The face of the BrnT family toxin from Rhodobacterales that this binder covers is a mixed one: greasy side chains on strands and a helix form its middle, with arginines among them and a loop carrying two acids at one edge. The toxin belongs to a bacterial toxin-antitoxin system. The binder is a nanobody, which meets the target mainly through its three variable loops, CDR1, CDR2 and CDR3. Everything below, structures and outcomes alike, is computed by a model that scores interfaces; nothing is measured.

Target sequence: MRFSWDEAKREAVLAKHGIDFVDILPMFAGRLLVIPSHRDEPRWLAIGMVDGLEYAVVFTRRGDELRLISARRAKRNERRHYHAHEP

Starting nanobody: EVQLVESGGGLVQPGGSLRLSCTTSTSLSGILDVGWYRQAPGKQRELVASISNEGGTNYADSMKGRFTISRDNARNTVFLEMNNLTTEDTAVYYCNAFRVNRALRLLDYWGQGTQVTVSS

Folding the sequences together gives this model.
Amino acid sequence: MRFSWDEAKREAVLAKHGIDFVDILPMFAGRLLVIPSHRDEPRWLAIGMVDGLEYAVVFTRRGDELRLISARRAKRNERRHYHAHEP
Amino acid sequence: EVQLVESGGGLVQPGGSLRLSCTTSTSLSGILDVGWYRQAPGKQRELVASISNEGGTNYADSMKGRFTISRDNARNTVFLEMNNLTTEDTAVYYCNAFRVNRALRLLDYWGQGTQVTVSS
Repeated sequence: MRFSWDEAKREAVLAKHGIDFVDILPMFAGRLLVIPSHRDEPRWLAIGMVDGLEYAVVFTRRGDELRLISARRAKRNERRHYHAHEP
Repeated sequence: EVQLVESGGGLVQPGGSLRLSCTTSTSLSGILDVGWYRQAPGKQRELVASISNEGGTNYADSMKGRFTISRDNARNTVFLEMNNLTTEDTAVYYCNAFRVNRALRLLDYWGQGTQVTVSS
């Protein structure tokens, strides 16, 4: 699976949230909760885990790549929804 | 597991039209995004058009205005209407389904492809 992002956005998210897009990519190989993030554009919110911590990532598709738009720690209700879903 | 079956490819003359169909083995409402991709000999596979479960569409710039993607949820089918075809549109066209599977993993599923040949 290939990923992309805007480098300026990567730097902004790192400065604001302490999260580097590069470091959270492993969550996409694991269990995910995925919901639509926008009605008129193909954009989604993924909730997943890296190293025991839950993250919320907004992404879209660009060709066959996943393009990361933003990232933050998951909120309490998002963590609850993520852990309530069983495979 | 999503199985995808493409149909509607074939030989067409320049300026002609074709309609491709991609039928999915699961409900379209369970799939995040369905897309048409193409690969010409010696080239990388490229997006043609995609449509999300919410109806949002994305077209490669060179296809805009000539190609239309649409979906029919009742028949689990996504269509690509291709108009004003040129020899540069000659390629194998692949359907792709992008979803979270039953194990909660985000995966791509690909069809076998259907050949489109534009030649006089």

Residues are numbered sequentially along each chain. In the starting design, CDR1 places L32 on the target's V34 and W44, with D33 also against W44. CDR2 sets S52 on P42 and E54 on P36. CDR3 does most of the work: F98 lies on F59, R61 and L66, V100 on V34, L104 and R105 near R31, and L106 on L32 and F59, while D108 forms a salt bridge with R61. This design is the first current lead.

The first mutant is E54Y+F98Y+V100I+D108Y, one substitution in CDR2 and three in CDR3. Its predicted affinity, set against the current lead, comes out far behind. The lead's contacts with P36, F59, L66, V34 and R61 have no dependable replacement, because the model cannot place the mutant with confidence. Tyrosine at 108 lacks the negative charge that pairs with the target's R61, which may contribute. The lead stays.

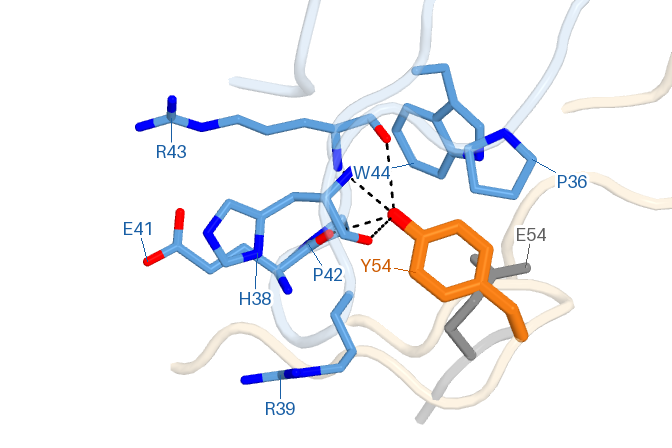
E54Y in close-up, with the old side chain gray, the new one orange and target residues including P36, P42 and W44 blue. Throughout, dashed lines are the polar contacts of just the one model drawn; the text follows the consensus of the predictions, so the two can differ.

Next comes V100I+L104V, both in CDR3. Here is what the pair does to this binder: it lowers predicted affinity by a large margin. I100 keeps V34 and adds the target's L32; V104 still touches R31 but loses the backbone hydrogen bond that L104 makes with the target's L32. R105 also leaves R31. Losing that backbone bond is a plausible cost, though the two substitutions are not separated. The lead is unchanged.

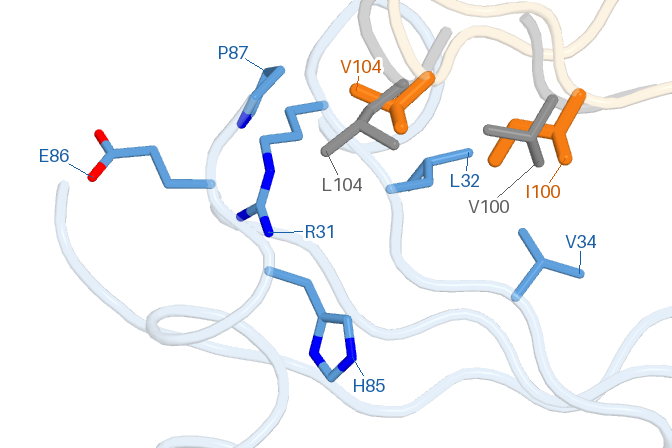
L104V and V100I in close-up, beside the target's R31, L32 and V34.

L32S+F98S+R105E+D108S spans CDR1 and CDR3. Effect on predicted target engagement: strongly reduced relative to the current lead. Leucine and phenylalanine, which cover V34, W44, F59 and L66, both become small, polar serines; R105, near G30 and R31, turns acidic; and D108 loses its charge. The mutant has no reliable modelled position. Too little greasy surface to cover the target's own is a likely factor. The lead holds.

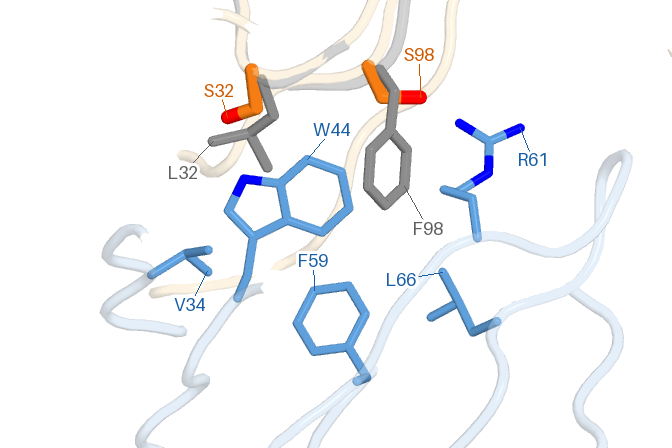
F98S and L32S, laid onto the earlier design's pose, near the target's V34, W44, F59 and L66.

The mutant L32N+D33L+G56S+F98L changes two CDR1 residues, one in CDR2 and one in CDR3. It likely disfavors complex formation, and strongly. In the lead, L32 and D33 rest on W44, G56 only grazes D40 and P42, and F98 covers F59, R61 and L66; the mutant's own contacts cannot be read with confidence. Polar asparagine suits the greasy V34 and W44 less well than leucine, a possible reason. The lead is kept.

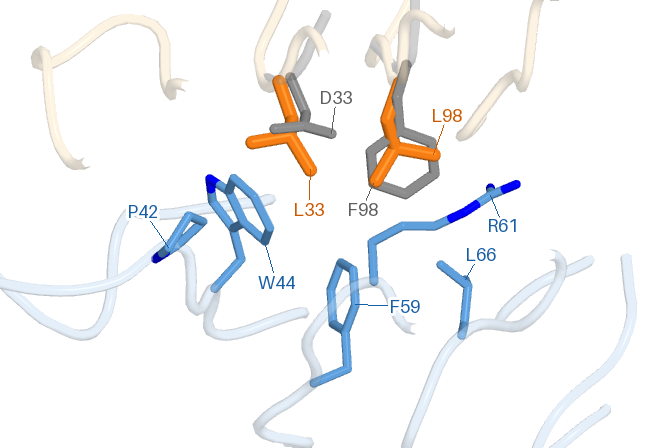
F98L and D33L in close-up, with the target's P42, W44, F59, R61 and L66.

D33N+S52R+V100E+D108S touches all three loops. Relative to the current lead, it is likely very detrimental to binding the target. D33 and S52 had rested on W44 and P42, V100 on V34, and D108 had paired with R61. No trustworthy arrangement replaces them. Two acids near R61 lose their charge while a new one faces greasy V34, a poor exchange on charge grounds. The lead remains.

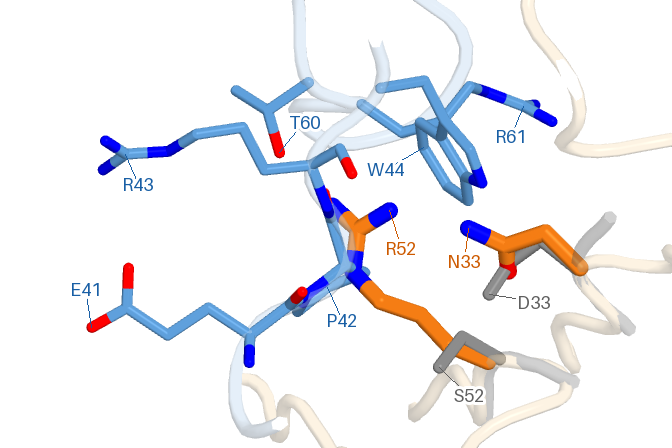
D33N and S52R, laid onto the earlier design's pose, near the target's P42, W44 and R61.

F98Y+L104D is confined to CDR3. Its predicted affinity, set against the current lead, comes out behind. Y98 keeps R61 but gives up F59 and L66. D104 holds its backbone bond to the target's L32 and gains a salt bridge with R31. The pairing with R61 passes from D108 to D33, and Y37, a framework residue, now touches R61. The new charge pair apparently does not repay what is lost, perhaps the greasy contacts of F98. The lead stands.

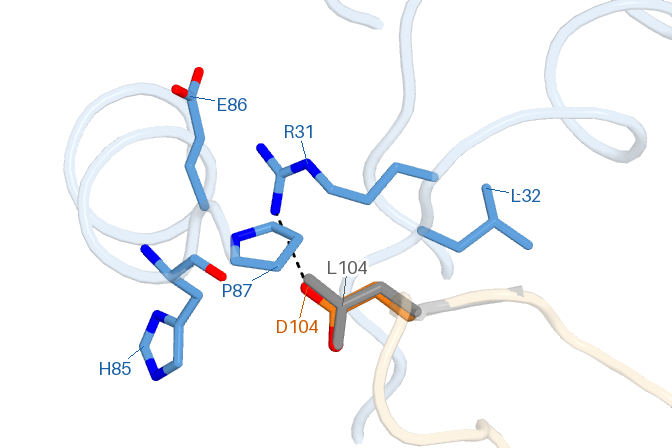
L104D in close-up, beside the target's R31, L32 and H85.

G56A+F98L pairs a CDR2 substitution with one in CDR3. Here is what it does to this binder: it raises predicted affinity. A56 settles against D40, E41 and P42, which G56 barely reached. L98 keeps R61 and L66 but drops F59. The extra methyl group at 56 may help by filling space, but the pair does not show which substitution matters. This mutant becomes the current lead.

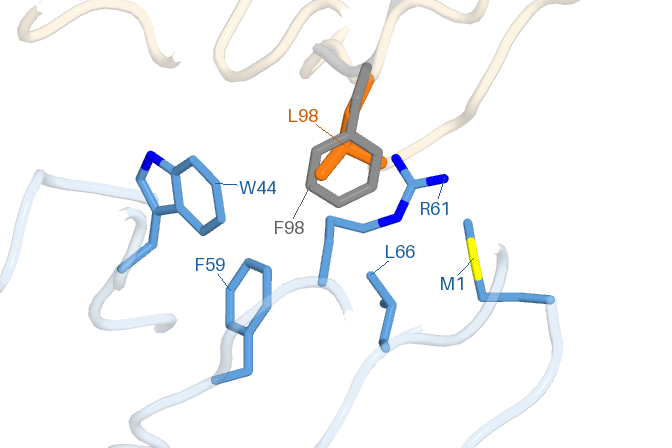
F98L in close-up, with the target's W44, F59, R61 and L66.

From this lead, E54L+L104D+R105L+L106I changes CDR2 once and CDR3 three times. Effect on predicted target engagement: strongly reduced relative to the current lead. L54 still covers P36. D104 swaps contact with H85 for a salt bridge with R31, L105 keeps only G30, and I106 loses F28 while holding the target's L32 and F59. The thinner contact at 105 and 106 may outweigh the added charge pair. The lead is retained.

══════════

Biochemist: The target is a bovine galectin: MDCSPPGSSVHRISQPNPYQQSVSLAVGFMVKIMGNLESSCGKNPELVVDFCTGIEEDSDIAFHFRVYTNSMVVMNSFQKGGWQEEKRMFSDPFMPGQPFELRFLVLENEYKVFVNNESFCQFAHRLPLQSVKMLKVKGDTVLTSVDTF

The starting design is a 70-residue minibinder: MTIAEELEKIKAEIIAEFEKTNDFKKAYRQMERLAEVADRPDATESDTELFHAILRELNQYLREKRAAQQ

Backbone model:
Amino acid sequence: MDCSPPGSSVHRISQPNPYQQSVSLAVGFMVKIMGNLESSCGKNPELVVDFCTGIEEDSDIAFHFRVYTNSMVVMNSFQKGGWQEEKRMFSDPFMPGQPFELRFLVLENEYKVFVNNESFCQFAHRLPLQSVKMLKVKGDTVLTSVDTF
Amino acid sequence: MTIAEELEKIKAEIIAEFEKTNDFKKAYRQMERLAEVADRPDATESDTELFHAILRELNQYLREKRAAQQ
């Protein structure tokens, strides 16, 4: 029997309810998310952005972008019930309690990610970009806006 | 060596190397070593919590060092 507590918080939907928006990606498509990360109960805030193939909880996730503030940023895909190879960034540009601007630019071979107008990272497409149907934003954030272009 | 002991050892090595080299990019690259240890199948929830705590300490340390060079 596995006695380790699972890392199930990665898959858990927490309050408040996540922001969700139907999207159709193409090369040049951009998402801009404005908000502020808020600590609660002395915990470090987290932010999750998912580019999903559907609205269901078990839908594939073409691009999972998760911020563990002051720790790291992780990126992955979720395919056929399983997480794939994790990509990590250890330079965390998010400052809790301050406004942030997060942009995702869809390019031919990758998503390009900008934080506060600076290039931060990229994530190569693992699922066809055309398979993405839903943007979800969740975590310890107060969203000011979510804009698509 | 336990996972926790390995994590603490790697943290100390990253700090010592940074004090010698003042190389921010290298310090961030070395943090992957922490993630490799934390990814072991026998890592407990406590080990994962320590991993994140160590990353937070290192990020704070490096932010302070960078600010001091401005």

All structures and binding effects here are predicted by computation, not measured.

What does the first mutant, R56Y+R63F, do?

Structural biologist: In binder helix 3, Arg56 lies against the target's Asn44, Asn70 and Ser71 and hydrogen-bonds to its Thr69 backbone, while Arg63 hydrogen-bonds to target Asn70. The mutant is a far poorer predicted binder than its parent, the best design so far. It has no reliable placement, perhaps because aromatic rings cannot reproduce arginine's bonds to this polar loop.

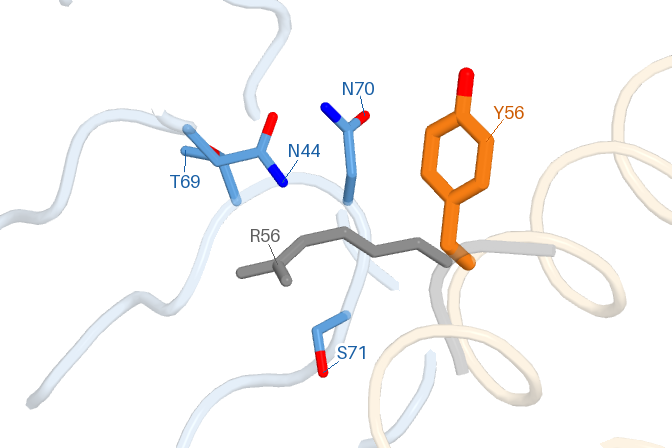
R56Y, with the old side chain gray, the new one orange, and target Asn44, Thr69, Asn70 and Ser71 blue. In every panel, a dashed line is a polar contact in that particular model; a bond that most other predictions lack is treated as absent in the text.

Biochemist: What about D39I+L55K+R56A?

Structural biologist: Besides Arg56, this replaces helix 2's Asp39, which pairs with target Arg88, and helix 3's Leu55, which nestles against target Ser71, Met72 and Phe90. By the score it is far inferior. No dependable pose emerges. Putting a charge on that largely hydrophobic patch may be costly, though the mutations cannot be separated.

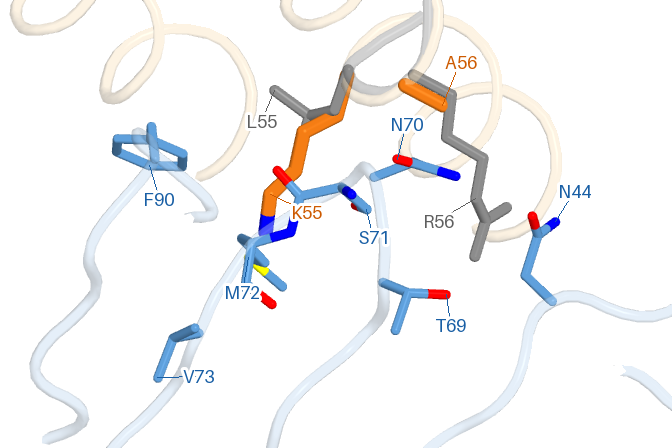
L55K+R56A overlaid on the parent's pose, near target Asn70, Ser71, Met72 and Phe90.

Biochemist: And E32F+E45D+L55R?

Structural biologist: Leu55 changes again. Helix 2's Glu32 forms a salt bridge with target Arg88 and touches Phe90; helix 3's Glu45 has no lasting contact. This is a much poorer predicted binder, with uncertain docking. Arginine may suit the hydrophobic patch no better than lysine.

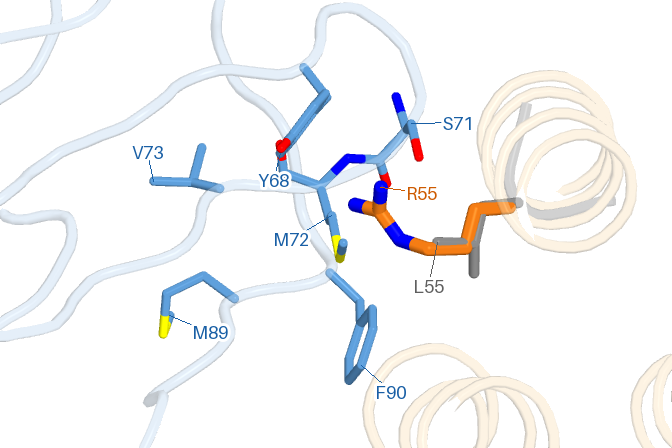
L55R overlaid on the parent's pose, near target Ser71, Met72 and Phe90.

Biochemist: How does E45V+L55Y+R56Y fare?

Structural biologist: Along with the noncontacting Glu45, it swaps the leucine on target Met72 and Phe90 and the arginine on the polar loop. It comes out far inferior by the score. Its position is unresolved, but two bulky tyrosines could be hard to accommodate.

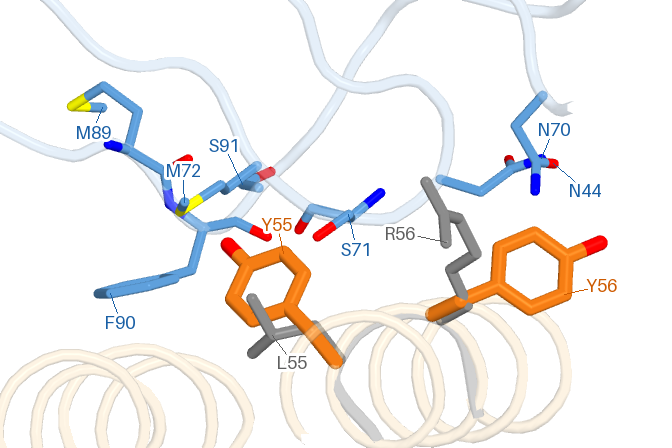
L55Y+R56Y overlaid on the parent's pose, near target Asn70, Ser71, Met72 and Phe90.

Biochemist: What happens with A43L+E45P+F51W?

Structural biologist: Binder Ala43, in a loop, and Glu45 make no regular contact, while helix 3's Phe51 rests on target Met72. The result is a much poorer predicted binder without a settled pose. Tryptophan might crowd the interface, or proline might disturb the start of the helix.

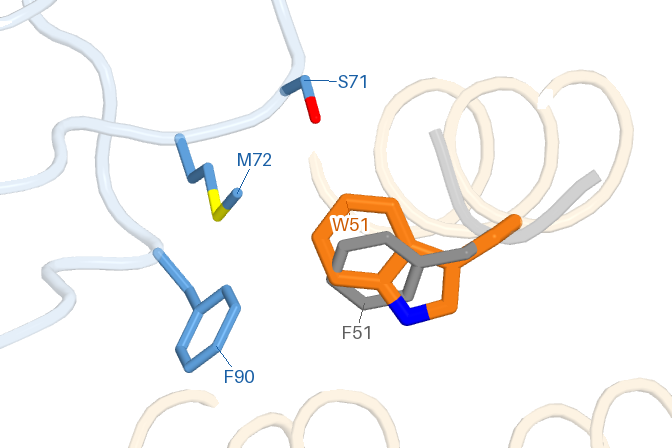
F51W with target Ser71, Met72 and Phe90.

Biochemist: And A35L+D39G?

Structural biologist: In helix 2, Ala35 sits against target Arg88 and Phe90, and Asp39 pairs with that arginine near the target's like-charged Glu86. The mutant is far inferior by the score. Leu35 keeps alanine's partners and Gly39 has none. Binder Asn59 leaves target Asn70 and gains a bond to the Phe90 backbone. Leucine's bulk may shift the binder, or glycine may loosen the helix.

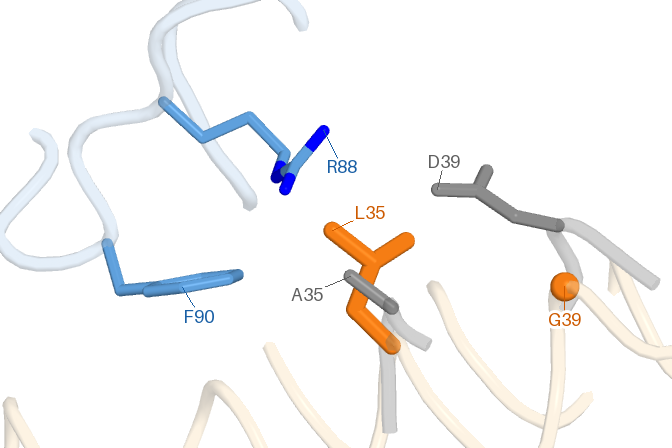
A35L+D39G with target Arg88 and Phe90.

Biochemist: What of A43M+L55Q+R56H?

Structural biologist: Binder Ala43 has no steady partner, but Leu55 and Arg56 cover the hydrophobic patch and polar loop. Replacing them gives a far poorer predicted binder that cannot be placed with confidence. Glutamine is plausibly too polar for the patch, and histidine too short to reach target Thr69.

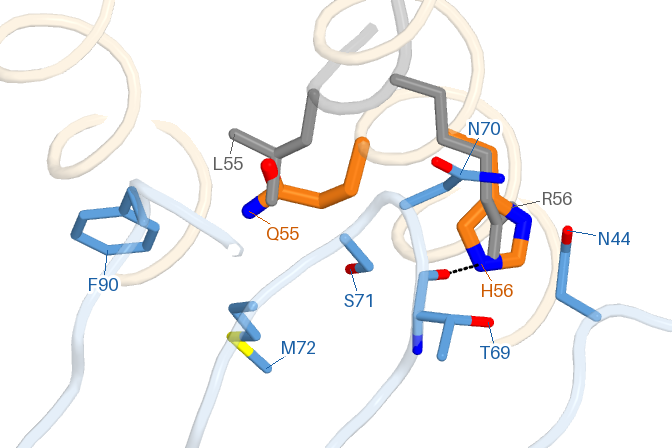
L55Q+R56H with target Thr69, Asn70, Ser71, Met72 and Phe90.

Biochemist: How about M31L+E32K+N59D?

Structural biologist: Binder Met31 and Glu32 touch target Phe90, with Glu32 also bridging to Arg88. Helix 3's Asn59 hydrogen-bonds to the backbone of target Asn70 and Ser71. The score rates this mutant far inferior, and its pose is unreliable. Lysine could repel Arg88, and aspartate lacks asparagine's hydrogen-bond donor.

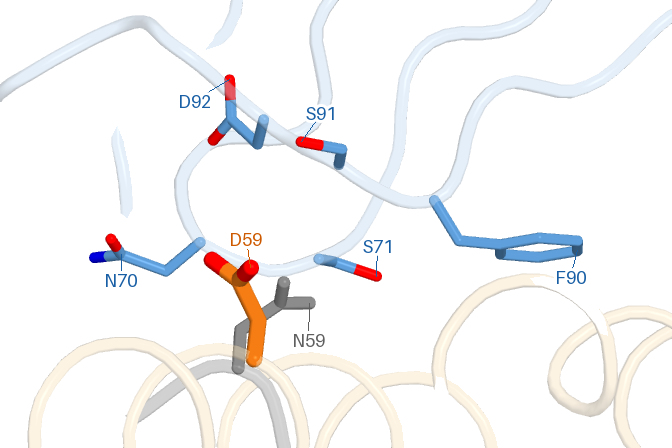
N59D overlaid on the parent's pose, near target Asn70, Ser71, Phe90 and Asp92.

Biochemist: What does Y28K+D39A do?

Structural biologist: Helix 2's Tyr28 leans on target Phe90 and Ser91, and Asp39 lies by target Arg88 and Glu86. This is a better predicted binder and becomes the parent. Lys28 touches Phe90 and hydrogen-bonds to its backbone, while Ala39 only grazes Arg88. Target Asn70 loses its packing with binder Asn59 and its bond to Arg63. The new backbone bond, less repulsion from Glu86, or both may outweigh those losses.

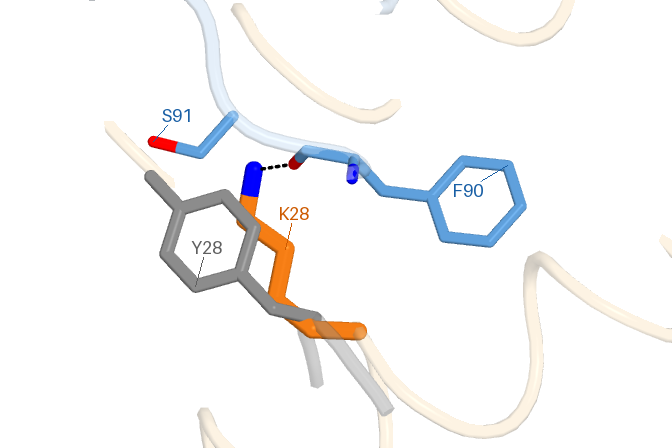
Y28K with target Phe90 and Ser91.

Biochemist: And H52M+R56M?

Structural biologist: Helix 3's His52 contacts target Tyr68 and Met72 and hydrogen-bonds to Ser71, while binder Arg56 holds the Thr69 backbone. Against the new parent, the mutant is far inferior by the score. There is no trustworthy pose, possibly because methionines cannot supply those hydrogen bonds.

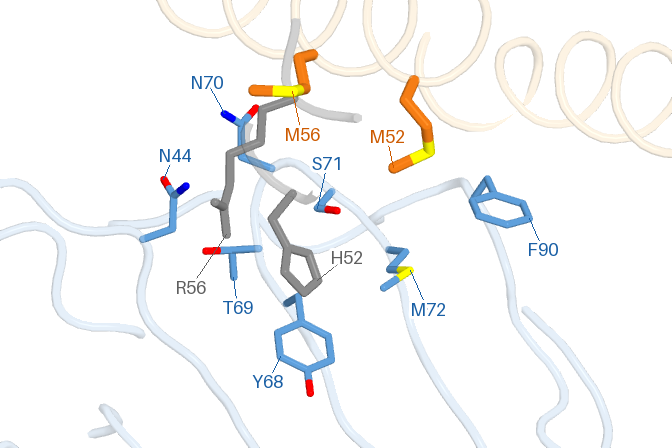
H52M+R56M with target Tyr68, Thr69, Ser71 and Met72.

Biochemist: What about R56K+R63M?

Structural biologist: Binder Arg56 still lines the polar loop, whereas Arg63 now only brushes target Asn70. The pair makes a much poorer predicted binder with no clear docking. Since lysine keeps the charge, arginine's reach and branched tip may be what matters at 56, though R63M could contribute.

══════════

Set down again, exactly, every line above from the one with "Biochemist: What of A43M+L55Q+R56H?" down to the one with "Structural biologist: Binder Arg56", both ends included. No pictures, and nothing else.

Biochemist: What of A43M+L55Q+R56H?

Structural biologist: Binder Ala43 has no steady partner, but Leu55 and Arg56 cover the hydrophobic patch and polar loop. Replacing them gives a far poorer predicted binder that cannot be placed with confidence. Glutamine is plausibly too polar for the patch, and histidine too short to reach target Thr69.

L55Q+R56H with target Thr69, Asn70, Ser71, Met72 and Phe90.

Biochemist: How about M31L+E32K+N59D?

Structural biologist: Binder Met31 and Glu32 touch target Phe90, with Glu32 also bridging to Arg88. Helix 3's Asn59 hydrogen-bonds to the backbone of target Asn70 and Ser71. The score rates this mutant far inferior, and its pose is unreliable. Lysine could repel Arg88, and aspartate lacks asparagine's hydrogen-bond donor.

N59D overlaid on the parent's pose, near target Asn70, Ser71, Phe90 and Asp92.

Biochemist: What does Y28K+D39A do?

Structural biologist: Helix 2's Tyr28 leans on target Phe90 and Ser91, and Asp39 lies by target Arg88 and Glu86. This is a better predicted binder and becomes the parent. Lys28 touches Phe90 and hydrogen-bonds to its backbone, while Ala39 only grazes Arg88. Target Asn70 loses its packing with binder Asn59 and its bond to Arg63. The new backbone bond, less repulsion from Glu86, or both may outweigh those losses.

Y28K with target Phe90 and Ser91.

Biochemist: And H52M+R56M?

Structural biologist: Helix 3's His52 contacts target Tyr68 and Met72 and hydrogen-bonds to Ser71, while binder Arg56 holds the Thr69 backbone. Against the new parent, the mutant is far inferior by the score. There is no trustworthy pose, possibly because methionines cannot supply those hydrogen bonds.

H52M+R56M with target Tyr68, Thr69, Ser71 and Met72.

Biochemist: What about R56K+R63M?

Structural biologist: Binder Arg56 still lines the polar loop, whereas Arg63 now only brushes target Asn70. The pair makes a much poorer predicted binder with no clear docking. Since lysine keeps the charge, arginine's reach and branched tip may be what matters at 56, though R63M could contribute.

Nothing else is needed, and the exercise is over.